[reportlab-users] Huge PDF problem! ,-)

Bernhard Herzog reportlab-users@reportlab.com
03 Jul 2002 15:06:34 +0200


Robin Becker <robin@reportlab.com> writes:

> In article <1025689169.3d22c65147378@webmail.in-berlin.de>, Dinu Gherman
> <gherman@darwin.in-berlin.de> writes
> >Hi,
> >
> >has anybody here ever produced *really* big PDFs (a few
> >meters wide or tall)? It seems like there are some limits
> >in AR if not in PDF itself... The rest is something I've 
> >posted recently on the RL team list...
> >
> >Dinu
> ....Dinu all numbers in PDF are represented in points using a 16.16
> fixed point signed binary representation. So internally numbers are
> limited to the range +/- 32767.999984741211. The smallest non-zeros are 
> +/- 1.52587890625e-005 (ie +/- 1/(2**16)) all this means that your
> largest canvas is around 11.55982221683926 meters on a side.

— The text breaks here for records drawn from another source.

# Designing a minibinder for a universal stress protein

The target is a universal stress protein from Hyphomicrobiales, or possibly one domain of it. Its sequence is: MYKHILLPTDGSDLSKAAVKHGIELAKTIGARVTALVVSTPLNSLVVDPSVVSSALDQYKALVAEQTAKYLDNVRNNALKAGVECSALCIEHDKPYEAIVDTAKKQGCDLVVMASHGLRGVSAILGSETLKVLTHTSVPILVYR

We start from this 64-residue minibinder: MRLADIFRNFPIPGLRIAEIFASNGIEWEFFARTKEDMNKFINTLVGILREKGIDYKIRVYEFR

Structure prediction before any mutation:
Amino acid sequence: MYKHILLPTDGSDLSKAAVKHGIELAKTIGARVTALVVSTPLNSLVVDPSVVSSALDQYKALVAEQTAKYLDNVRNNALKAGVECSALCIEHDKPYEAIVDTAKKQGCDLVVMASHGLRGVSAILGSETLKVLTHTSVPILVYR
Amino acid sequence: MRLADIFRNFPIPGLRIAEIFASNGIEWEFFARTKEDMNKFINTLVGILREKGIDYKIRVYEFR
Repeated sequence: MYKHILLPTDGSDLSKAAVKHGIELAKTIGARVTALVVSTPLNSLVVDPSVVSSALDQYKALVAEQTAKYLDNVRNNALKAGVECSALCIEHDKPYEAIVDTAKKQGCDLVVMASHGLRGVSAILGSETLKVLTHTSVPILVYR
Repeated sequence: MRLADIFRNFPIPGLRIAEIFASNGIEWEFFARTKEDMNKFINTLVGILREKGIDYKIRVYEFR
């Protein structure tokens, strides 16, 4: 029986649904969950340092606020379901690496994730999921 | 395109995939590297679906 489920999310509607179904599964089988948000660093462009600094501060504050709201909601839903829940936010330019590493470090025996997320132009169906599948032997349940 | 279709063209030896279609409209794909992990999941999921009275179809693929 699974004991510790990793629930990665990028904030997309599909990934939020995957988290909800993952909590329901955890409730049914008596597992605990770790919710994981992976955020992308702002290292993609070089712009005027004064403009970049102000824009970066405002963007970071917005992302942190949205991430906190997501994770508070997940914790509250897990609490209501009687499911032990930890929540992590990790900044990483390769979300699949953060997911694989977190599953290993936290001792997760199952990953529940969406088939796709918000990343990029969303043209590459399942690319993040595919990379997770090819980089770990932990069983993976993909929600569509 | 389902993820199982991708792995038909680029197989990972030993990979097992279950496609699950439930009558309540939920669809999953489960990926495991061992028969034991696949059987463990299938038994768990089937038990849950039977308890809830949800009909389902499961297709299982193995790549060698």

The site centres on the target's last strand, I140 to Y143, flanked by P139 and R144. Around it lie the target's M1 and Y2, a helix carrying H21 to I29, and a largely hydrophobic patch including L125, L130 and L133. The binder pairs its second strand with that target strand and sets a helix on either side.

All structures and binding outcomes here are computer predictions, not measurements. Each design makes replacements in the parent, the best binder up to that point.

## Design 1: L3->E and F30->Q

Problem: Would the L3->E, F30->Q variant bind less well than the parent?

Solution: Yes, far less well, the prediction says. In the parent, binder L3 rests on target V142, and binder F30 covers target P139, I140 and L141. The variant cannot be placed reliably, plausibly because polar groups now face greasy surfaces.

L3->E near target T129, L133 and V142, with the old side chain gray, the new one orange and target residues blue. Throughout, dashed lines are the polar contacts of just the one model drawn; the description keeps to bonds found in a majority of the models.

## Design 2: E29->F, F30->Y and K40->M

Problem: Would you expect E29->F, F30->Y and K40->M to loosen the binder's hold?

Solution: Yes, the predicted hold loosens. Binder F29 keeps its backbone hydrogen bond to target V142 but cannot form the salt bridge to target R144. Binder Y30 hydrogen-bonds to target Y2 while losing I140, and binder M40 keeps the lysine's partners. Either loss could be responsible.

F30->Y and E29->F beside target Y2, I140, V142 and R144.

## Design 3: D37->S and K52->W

Well, Strictly speaking that's an implementation limit of Adobe's
Acrobat viewer applications not of PDF itself.

The specification has this to say (PDF 1.4, section 3.2.2):

    PDF provides two types of numeric object: integer and real. Integer
    objects represent mathematical integers within a certain interval
    centered at 0. Real objects approximate mathematical real numbers,
    but with limited range and precision; they are typically represented
    in fixed-point, rather than floating-point, form. The range and
    precision of numbers are limited by the internal representations
    used in the machine on which the PDF viewer application is running;
    Appendix C gives these limits for typical implementations.

And in Appendix C:

    Table C.1 describes the architectural limits for Acrobat viewer
    applications running on 32-bit machines. Because Acrobat
    implementations are subject to these limits, applications producing
    PDF files are strongly advised to remain within them.

Table C.1 more or less implies indeed that Acrobat Reader uses the fixed
point representation Robin described above.